秦汉升闻言脸色变得潮红,再次轻咳几声,满是愤恨的说道:“哼!那长老堂几位长老向来便是向着他秦沐天一家,如今那秦风已废,我倒要看他们能猖狂到什么时候!”
秦沐傲闻言大笑道:“哈哈……升儿放心,此事长老堂以剥夺那秦风家主继承人的身份由光雨接任,他们也蹦跶不了几天了。”
秦汉升与其母赵氏闻言不禁喜上眉梢,纷纷向秦光雨道喜。
秦光雨坦然接受,轻声言道:“汉升,现在你要将身体养好,等到为兄突破武师境,便与你一同教训那秦风。”
一家人又是闲扯一番,秦沐傲与秦光雨便起身离去。
父子二人出得门来,秦沐傲便对秦光雨说道:“光雨,那件事情做得怎么样了?”
秦光雨心领神会,成竹在胸的轻笑道:“爹,事情基本谈妥,只等到那合适的时机,我们便能……”秦光雨做了一个抹脖子的手势,眼中神色阴冷。
“你办事,我放心。”秦沐傲心中大定,大笑离去。
秦光雨立于庭院中,望向天空,眼中神色捉摸不定,旋即拿出芥子袋中那把斩魂剑,爱怜地抚摸着,口中喃喃念道:“秦风,你的死期到了。”收回斩魂剑,便朝着自己所在院落踱步离去。
时间转瞬即逝便已过了三日,此时于后山一座草庐之内,秦风正端坐于一块蒲团上修炼。然三日已过,这修炼却是毫无进展,饶是以秦风的老成持重,心中也不免有些暗自焦急,毕竟离那灭族之日已是越来越近了。

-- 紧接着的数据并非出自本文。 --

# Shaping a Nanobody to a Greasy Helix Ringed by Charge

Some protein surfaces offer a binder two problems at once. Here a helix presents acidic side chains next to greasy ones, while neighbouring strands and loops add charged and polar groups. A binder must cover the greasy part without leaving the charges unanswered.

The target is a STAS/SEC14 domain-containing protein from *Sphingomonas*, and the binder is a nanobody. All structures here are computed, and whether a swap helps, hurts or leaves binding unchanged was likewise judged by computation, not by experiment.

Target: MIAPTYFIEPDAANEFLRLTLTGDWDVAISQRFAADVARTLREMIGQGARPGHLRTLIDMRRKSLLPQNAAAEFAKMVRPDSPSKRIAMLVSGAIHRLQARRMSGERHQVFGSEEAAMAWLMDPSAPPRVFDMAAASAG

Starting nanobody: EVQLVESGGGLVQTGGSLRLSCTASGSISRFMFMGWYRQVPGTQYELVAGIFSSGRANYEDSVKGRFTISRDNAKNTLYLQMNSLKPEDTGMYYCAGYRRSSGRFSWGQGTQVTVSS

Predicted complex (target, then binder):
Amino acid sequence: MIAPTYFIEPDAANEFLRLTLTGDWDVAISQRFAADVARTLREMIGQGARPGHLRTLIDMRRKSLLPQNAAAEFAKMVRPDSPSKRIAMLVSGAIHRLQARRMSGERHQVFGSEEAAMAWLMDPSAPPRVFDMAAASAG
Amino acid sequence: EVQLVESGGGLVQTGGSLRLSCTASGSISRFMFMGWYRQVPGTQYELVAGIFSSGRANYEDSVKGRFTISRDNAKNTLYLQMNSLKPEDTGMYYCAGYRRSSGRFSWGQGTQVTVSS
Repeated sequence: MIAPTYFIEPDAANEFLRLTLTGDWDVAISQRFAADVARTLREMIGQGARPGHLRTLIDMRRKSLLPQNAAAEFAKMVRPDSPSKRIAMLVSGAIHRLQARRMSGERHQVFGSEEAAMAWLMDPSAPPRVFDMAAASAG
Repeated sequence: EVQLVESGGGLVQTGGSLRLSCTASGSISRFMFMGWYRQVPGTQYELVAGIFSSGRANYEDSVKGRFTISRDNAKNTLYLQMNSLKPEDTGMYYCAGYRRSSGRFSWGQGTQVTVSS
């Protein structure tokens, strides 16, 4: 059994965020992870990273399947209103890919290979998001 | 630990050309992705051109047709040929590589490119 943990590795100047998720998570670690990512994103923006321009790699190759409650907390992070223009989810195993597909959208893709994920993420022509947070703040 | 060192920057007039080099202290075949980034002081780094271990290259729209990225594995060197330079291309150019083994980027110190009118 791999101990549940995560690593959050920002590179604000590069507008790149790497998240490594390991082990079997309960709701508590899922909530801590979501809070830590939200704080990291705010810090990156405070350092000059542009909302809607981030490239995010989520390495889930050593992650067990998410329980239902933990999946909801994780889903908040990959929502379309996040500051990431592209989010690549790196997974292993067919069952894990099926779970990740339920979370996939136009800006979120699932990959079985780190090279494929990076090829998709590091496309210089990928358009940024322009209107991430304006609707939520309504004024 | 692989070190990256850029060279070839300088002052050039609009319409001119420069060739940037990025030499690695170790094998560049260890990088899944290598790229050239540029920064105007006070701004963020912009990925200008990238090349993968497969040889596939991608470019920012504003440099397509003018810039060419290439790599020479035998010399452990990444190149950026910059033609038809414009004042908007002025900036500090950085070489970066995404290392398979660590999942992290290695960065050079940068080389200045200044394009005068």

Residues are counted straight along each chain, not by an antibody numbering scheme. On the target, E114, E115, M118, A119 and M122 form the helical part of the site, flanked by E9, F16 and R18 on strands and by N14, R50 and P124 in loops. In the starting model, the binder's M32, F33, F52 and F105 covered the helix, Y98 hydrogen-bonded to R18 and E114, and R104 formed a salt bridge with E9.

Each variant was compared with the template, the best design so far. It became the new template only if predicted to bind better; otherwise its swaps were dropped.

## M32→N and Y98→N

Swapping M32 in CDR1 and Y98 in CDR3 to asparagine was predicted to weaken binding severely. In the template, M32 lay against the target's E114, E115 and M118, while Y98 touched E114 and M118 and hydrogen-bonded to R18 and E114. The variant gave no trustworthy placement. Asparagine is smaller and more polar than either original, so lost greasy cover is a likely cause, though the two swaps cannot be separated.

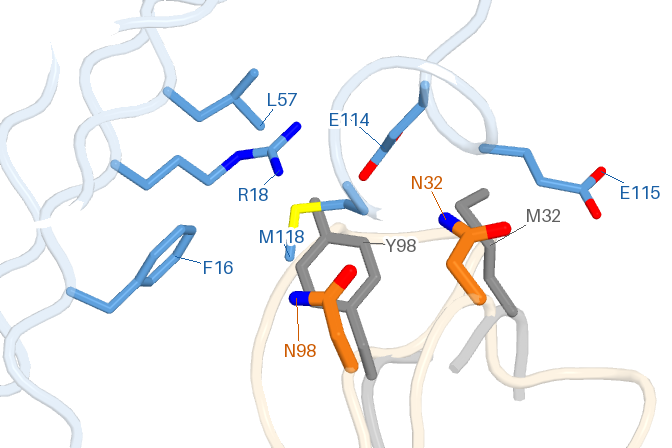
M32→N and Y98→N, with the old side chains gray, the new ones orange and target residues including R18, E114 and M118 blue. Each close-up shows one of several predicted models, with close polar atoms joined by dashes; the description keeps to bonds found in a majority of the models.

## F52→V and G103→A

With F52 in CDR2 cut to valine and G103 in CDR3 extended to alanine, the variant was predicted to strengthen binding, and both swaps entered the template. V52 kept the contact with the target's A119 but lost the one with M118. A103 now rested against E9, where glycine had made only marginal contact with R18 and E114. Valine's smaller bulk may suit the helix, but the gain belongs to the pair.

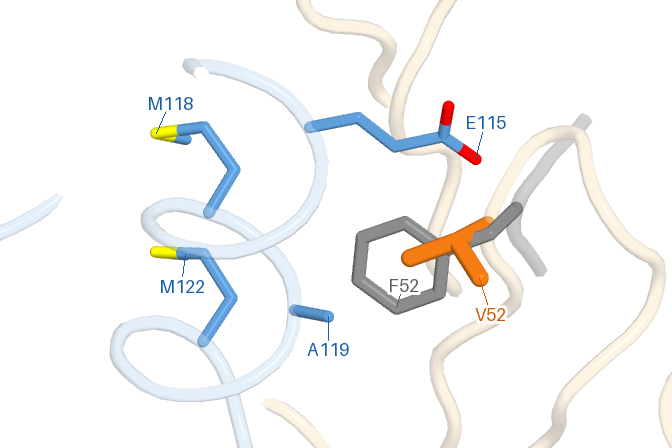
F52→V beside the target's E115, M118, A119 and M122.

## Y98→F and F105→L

欲速则不达,内心焦急也是没有什么用的,秦风深刻明白这个道理,便起身走出草庐,决定在这后山四处转转,转换一下心情。
这后山乃是一处悬崖,悬崖之上一块大约百余见方的空地,空地之上另一侧则是一面石壁,影约可见雕琢的痕迹。此处乃是秦家弟子犯错之后思量悔过之地,那处草庐便是悔过弟子晚间栖息之所,此时整个后山便只有秦风一人在此。
此时已是傍晚时分,太阳也已处在将落未落之间。秦风刚出得草庐,便看见秦兰手中拿着一个食盒缓缓从后山入口进入。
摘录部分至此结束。